C’est à lui d’ailleurs qu’est revenu de dire à la presse ce que deviendrait ledit projet au lendemain de son inauguration. Les «Nouveaux commanditaires» étant déjà sur d’autres projets dans d’autres lieux. Avoto a ainsi fait savoir que «ce Mungulu sera pour nous un lieu de rencontre et de discussion sur ce que nous sommes et ce que nous aspirons à être. Ce sera également un lieu de culture où nous pourrons, à l’occasion, montrer ce qui constitue l’essence même de ce que nous sommes. Nos parents et grands-parents sont enterrés ici et ce Grand Mungulu va contribuer à notre sédentarisation et ainsi permettre quelque part une connexion avec eux». Des paroles que Loumpet a sûrement appréciées, lui qui n’a cessé de rappeler la journée durant que «les Bakas sont un peuple de partage et non d’accumulation» ; lui qui en a fait le constat des années durant lors de ses multiples séjours, et qui a pu se rendre compte du regard infériorisant que continuait de subir ce peuple de la part des autres peuples avec qui il doit pourtant cohabiter.
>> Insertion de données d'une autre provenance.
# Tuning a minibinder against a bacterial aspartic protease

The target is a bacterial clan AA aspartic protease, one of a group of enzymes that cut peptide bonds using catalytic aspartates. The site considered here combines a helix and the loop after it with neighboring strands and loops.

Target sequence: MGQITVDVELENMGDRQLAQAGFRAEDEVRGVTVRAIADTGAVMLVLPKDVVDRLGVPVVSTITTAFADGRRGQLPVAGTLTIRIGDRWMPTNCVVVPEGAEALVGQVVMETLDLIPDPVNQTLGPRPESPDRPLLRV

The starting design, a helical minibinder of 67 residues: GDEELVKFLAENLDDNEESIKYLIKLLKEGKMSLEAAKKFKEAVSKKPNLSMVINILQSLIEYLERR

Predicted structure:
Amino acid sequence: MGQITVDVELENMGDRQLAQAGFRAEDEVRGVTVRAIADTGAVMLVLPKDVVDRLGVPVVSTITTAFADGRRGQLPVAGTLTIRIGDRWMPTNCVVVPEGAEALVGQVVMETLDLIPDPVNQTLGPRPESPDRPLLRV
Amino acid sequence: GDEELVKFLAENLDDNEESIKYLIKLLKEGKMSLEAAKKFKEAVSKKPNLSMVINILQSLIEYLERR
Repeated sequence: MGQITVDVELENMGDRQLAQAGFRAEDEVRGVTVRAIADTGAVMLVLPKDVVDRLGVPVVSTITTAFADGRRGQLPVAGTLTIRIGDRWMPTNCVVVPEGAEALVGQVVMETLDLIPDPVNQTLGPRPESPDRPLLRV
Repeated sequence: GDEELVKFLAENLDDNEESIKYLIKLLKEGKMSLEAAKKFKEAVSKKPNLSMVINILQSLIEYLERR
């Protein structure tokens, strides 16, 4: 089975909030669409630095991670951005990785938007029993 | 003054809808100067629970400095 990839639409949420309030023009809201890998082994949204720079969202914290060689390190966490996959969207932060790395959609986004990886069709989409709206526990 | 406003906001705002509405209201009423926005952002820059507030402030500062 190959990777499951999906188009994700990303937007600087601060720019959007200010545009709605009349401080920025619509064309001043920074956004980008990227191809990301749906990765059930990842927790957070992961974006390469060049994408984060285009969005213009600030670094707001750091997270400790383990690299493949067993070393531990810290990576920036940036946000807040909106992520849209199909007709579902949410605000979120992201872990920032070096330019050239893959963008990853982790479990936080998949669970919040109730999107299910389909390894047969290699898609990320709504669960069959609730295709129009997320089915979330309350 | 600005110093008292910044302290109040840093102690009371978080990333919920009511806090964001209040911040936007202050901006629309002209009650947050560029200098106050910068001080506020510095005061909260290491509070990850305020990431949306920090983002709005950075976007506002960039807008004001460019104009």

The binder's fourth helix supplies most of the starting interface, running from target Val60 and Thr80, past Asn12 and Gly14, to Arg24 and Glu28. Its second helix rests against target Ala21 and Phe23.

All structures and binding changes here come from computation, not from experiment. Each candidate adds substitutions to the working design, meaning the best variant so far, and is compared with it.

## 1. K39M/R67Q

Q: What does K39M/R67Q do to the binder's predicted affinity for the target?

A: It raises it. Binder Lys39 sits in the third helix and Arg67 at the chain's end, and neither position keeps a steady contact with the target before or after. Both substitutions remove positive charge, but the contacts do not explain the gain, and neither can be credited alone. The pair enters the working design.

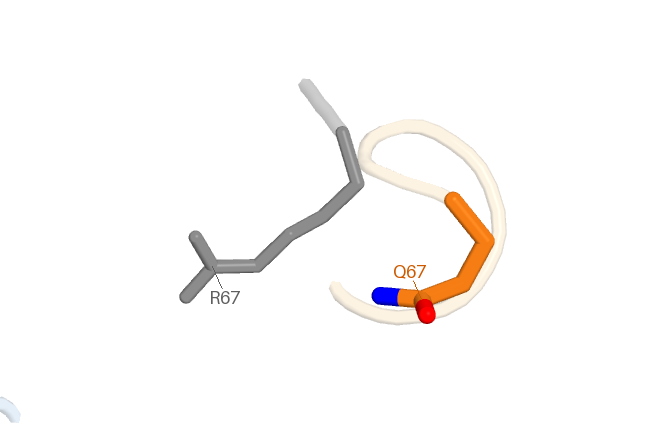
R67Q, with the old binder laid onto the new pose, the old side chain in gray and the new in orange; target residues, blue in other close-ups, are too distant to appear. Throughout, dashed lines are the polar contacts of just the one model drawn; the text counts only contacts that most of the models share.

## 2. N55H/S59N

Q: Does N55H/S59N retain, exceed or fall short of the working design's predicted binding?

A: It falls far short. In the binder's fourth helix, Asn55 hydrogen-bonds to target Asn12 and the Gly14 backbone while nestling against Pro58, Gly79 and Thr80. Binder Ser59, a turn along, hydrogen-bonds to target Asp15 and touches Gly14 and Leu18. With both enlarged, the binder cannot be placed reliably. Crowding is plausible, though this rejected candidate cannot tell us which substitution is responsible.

Après la visite du chef de terre et de la forte délégation venue de Yaoundé dans le «Grand Mungulu» et les explications de Germain Loumpet sur la sélection des outils présentés ainsi que leur scénographie, les riverains pouvaient entonner des youyous et manifester leur joie. Non sans avoir au préalable fait montre de leur talent de chanteurs et de danseurs. Pour certains d’entre eux qui ont pu s’épancher, l’espoir reste vif sur la prise en considération, enfin, de ce qu’ils représentent et la disparition du dédain dont ils sont encore l’objet. Nul doute qu’ils en discuteront désormais dans la case-musée, loin des regards et des oreilles des autorités. Ce 26 mars 2022, alors que le soleil terminait sa course à l’horizon, nous sommes partis de Bifolone avec l’impression qu’un jalon nouveau était en chemin. Pour le sous-préfet, l’on a assisté là à une mise en terre d’une «graine en terre qui doit bien grandir et servir à la promotion des savoirs-faire baka»

Reste à résoudre l’équation de l’intégration entière des Bakas dans un environnement dont ils ne sont plus maîtres. Eux qui ont renoncé au nomadisme et qui pourtant se projettent un avenir plus heureux.